# Extracted data
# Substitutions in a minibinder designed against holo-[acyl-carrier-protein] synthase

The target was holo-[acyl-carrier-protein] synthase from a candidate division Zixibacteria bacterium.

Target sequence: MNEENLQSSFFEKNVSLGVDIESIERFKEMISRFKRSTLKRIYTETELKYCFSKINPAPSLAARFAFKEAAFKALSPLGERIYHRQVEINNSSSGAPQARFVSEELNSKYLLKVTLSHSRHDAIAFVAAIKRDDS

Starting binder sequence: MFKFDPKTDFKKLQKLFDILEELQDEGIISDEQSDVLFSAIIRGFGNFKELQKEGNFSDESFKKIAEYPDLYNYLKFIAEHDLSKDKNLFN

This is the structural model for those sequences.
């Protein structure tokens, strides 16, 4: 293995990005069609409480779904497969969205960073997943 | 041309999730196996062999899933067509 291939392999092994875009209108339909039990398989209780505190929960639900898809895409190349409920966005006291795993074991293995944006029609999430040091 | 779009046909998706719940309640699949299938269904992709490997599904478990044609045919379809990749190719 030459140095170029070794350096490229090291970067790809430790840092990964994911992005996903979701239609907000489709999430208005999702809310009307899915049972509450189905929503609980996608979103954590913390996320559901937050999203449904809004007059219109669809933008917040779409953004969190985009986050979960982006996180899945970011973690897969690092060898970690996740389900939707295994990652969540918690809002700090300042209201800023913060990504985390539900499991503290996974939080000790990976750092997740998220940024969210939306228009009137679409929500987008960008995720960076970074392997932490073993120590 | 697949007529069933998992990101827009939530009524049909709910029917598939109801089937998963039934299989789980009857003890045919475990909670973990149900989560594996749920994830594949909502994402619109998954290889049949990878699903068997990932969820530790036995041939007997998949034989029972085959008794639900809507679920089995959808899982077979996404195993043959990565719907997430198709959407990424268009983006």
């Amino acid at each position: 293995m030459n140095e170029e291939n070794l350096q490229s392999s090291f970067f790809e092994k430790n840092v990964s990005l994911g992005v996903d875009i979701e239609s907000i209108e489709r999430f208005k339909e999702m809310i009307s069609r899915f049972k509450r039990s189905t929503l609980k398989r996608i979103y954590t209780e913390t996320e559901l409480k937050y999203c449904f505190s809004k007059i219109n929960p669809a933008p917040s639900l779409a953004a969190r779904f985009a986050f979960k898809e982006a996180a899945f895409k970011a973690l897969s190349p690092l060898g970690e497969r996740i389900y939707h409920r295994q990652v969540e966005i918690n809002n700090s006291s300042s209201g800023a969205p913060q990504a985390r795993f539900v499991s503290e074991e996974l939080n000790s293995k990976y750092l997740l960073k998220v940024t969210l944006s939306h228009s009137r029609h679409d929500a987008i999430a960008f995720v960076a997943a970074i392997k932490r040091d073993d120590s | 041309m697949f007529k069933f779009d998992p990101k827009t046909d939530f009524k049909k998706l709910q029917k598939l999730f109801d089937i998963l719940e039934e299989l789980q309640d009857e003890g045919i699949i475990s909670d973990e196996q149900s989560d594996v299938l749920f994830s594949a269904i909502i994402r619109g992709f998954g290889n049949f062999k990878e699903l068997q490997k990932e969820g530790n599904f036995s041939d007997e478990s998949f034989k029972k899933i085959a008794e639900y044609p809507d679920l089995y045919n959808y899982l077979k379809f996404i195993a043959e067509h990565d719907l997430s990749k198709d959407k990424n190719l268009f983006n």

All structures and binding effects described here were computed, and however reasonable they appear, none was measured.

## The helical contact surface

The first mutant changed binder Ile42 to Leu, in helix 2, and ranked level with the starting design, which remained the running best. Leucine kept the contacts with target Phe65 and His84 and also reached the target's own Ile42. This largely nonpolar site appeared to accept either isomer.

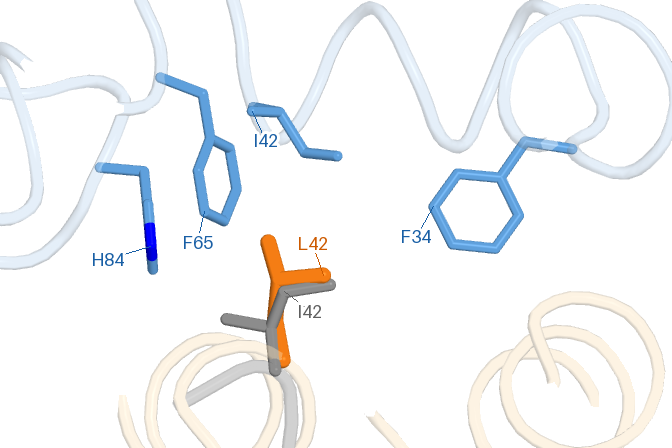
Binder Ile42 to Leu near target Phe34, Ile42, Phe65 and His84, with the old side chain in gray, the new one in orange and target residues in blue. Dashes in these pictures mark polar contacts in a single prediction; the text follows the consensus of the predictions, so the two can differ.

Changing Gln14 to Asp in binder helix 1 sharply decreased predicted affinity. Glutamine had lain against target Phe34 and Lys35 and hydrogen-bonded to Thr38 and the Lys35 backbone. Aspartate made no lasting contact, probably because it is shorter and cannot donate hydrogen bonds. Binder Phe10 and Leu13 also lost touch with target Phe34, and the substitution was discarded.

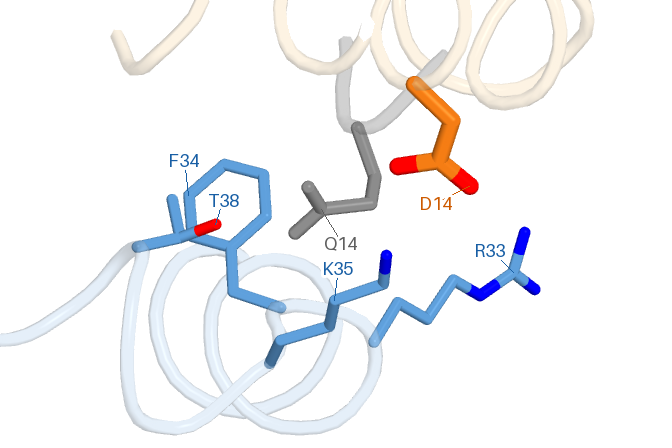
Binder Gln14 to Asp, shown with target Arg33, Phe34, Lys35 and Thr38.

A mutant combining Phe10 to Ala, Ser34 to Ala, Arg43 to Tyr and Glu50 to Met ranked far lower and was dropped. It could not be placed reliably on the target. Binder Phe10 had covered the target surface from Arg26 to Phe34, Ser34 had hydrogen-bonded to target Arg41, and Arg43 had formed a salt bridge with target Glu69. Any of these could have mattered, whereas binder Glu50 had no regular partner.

# What this task involves
Give the data again exactly as written, with no pictures included.

# Finished task
# Substitutions in a minibinder designed against holo-[acyl-carrier-protein] synthase

The target was holo-[acyl-carrier-protein] synthase from a candidate division Zixibacteria bacterium.

Target sequence: MNEENLQSSFFEKNVSLGVDIESIERFKEMISRFKRSTLKRIYTETELKYCFSKINPAPSLAARFAFKEAAFKALSPLGERIYHRQVEINNSSSGAPQARFVSEELNSKYLLKVTLSHSRHDAIAFVAAIKRDDS

Starting binder sequence: MFKFDPKTDFKKLQKLFDILEELQDEGIISDEQSDVLFSAIIRGFGNFKELQKEGNFSDESFKKIAEYPDLYNYLKFIAEHDLSKDKNLFN

This is the structural model for those sequences.
């Protein structure tokens, strides 16, 4: 293995990005069609409480779904497969969205960073997943 | 041309999730196996062999899933067509 291939392999092994875009209108339909039990398989209780505190929960639900898809895409190349409920966005006291795993074991293995944006029609999430040091 | 779009046909998706719940309640699949299938269904992709490997599904478990044609045919379809990749190719 030459140095170029070794350096490229090291970067790809430790840092990964994911992005996903979701239609907000489709999430208005999702809310009307899915049972509450189905929503609980996608979103954590913390996320559901937050999203449904809004007059219109669809933008917040779409953004969190985009986050979960982006996180899945970011973690897969690092060898970690996740389900939707295994990652969540918690809002700090300042209201800023913060990504985390539900499991503290996974939080000790990976750092997740998220940024969210939306228009009137679409929500987008960008995720960076970074392997932490073993120590 | 697949007529069933998992990101827009939530009524049909709910029917598939109801089937998963039934299989789980009857003890045919475990909670973990149900989560594996749920994830594949909502994402619109998954290889049949990878699903068997990932969820530790036995041939007997998949034989029972085959008794639900809507679920089995959808899982077979996404195993043959990565719907997430198709959407990424268009983006």
């Amino acid at each position: 293995m030459n140095e170029e291939n070794l350096q490229s392999s090291f970067f790809e092994k430790n840092v990964s990005l994911g992005v996903d875009i979701e239609s907000i209108e489709r999430f208005k339909e999702m809310i009307s069609r899915f049972k509450r039990s189905t929503l609980k398989r996608i979103y954590t209780e913390t996320e559901l409480k937050y999203c449904f505190s809004k007059i219109n929960p669809a933008p917040s639900l779409a953004a969190r779904f985009a986050f979960k898809e982006a996180a899945f895409k970011a973690l897969s190349p690092l060898g970690e497969r996740i389900y939707h409920r295994q990652v969540e966005i918690n809002n700090s006291s300042s209201g800023a969205p913060q990504a985390r795993f539900v499991s503290e074991e996974l939080n000790s293995k990976y750092l997740l960073k998220v940024t969210l944006s939306h228009s009137r029609h679409d929500a987008i999430a960008f995720v960076a997943a970074i392997k932490r040091d073993d120590s | 041309m697949f007529k069933f779009d998992p990101k827009t046909d939530f009524k049909k998706l709910q029917k598939l999730f109801d089937i998963l719940e039934e299989l789980q309640d009857e003890g045919i699949i475990s909670d973990e196996q149900s989560d594996v299938l749920f994830s594949a269904i909502i994402r619109g992709f998954g290889n049949f062999k990878e699903l068997q490997k990932e969820g530790n599904f036995s041939d007997e478990s998949f034989k029972k899933i085959a008794e639900y044609p809507d679920l089995y045919n959808y899982l077979k379809f996404i195993a043959e067509h990565d719907l997430s990749k198709d959407k990424n190719l268009f983006n």

All structures and binding effects described here were computed, and however reasonable they appear, none was measured.

## The helical contact surface

The first mutant changed binder Ile42 to Leu, in helix 2, and ranked level with the starting design, which remained the running best. Leucine kept the contacts with target Phe65 and His84 and also reached the target's own Ile42. This largely nonpolar site appeared to accept either isomer.

Binder Ile42 to Leu near target Phe34, Ile42, Phe65 and His84, with the old side chain in gray, the new one in orange and target residues in blue. Dashes in these pictures mark polar contacts in a single prediction; the text follows the consensus of the predictions, so the two can differ.

Changing Gln14 to Asp in binder helix 1 sharply decreased predicted affinity. Glutamine had lain against target Phe34 and Lys35 and hydrogen-bonded to Thr38 and the Lys35 backbone. Aspartate made no lasting contact, probably because it is shorter and cannot donate hydrogen bonds. Binder Phe10 and Leu13 also lost touch with target Phe34, and the substitution was discarded.

Binder Gln14 to Asp, shown with target Arg33, Phe34, Lys35 and Thr38.

A mutant combining Phe10 to Ala, Ser34 to Ala, Arg43 to Tyr and Glu50 to Met ranked far lower and was dropped. It could not be placed reliably on the target. Binder Phe10 had covered the target surface from Arg26 to Phe34, Ser34 had hydrogen-bonded to target Arg41, and Arg43 had formed a salt bridge with target Glu69. Any of these could have mattered, whereas binder Glu50 had no regular partner.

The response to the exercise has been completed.